▶ Working data
● ● ● ●

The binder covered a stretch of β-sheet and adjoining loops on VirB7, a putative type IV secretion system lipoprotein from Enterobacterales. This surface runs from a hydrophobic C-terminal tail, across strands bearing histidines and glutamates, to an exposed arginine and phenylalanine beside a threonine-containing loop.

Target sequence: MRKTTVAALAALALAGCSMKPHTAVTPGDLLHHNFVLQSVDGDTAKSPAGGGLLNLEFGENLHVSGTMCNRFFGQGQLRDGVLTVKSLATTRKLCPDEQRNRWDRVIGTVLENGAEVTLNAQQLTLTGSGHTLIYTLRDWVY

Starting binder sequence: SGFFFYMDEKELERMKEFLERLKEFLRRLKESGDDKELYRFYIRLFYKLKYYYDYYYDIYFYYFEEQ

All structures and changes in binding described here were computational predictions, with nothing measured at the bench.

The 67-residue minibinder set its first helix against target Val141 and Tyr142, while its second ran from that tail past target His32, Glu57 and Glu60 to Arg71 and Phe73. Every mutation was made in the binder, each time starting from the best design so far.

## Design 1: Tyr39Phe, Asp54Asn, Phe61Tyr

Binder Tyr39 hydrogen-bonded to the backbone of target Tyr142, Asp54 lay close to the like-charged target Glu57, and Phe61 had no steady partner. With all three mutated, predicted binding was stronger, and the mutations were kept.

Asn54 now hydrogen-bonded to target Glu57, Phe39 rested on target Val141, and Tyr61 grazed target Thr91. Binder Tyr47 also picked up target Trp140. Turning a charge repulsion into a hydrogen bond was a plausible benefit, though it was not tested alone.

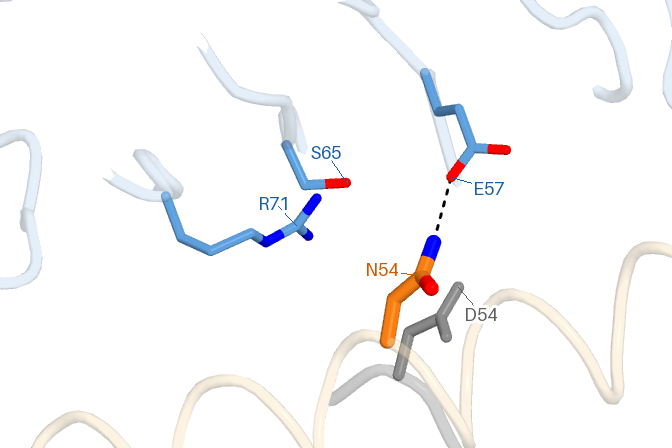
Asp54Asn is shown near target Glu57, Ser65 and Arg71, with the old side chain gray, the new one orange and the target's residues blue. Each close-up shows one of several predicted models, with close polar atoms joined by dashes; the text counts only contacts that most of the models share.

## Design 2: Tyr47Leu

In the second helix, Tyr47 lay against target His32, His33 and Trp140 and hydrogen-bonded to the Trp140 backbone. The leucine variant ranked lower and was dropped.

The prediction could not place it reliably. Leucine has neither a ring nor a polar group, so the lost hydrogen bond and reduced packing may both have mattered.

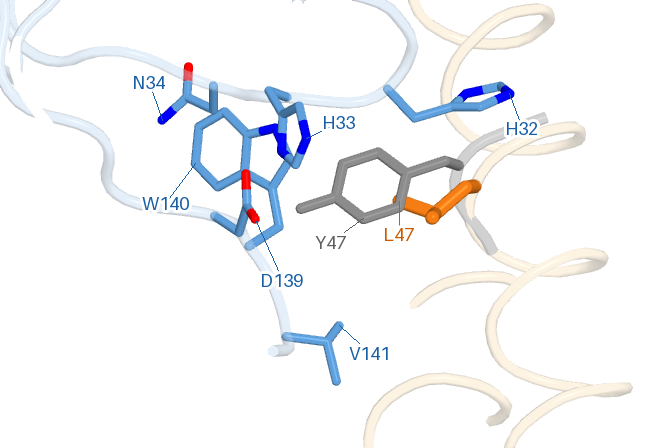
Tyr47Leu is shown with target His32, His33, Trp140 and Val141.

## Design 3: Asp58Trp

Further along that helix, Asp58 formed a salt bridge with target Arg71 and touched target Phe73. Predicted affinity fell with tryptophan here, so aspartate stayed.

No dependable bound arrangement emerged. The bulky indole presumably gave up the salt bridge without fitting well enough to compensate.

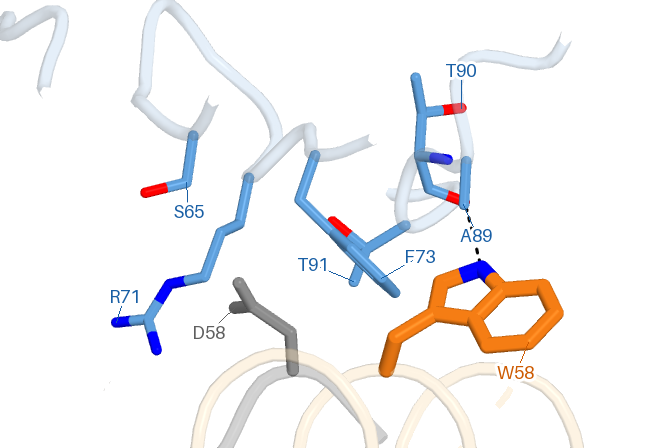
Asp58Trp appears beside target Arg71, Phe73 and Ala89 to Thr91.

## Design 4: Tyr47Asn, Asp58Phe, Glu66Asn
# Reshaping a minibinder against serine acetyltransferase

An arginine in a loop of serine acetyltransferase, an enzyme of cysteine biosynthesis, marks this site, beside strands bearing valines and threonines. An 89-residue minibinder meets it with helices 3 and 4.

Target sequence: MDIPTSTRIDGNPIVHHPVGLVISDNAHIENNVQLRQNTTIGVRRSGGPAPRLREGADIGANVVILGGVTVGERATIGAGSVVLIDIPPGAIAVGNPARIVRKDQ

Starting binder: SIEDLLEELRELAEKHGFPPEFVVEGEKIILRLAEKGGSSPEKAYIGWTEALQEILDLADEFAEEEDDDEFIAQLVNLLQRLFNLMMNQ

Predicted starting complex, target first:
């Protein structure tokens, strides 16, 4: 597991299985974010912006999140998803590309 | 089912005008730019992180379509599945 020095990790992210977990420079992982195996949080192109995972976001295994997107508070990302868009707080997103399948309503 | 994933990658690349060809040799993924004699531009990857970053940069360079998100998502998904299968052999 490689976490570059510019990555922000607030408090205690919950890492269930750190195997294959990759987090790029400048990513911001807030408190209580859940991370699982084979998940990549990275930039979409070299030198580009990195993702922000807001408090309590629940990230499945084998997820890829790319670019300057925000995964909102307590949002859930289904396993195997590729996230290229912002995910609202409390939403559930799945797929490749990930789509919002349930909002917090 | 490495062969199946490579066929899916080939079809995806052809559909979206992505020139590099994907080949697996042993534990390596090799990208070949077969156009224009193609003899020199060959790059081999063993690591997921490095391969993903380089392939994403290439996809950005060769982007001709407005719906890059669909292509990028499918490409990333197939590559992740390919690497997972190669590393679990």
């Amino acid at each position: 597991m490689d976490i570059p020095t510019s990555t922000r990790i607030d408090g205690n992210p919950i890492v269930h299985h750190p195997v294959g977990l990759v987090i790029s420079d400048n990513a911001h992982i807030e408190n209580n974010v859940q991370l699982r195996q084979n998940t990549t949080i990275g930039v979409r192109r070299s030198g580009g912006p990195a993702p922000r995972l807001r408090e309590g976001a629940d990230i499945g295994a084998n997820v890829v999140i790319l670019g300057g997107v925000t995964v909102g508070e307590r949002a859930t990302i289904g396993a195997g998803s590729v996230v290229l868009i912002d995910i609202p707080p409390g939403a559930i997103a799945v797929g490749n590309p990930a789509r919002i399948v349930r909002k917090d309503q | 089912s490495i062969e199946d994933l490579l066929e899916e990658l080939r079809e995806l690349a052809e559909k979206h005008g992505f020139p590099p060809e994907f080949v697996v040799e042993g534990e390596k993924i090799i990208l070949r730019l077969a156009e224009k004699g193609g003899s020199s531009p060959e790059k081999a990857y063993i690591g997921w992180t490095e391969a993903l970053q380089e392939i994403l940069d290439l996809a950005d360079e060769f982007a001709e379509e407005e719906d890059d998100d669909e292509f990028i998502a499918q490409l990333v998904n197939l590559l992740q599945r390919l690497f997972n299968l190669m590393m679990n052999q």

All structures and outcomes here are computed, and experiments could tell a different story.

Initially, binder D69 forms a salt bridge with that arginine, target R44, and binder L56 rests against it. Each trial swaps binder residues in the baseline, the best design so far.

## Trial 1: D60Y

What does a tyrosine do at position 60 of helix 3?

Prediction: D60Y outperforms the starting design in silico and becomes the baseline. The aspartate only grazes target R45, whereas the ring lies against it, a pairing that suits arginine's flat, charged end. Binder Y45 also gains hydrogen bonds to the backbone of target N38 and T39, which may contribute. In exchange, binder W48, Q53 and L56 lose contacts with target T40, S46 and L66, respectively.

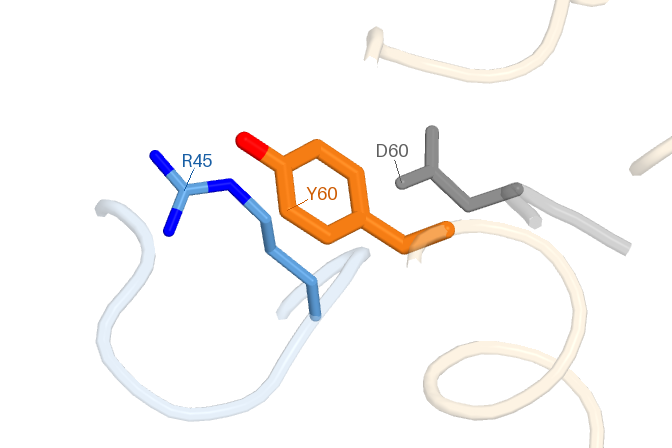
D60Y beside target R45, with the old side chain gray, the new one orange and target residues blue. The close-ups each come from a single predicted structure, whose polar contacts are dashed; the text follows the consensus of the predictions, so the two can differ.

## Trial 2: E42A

● ● ● ●

▶ Problem to solve
Using the listing above, copy exactly the line that contains "All structures and changes", the line that contains "Binder Tyr39 hydrogen-bonded", and each line that falls between them.

▶ Solution below
All structures and changes in binding described here were computational predictions, with nothing measured at the bench.

The 67-residue minibinder set its first helix against target Val141 and Tyr142, while its second ran from that tail past target His32, Glu57 and Glu60 to Arg71 and Phe73. Every mutation was made in the binder, each time starting from the best design so far.

## Design 1: Tyr39Phe, Asp54Asn, Phe61Tyr

Binder Tyr39 hydrogen-bonded to the backbone of target Tyr142, Asp54 lay close to the like-charged target Glu57, and Phe61 had no steady partner. With all three mutated, predicted binding was stronger, and the mutations were kept.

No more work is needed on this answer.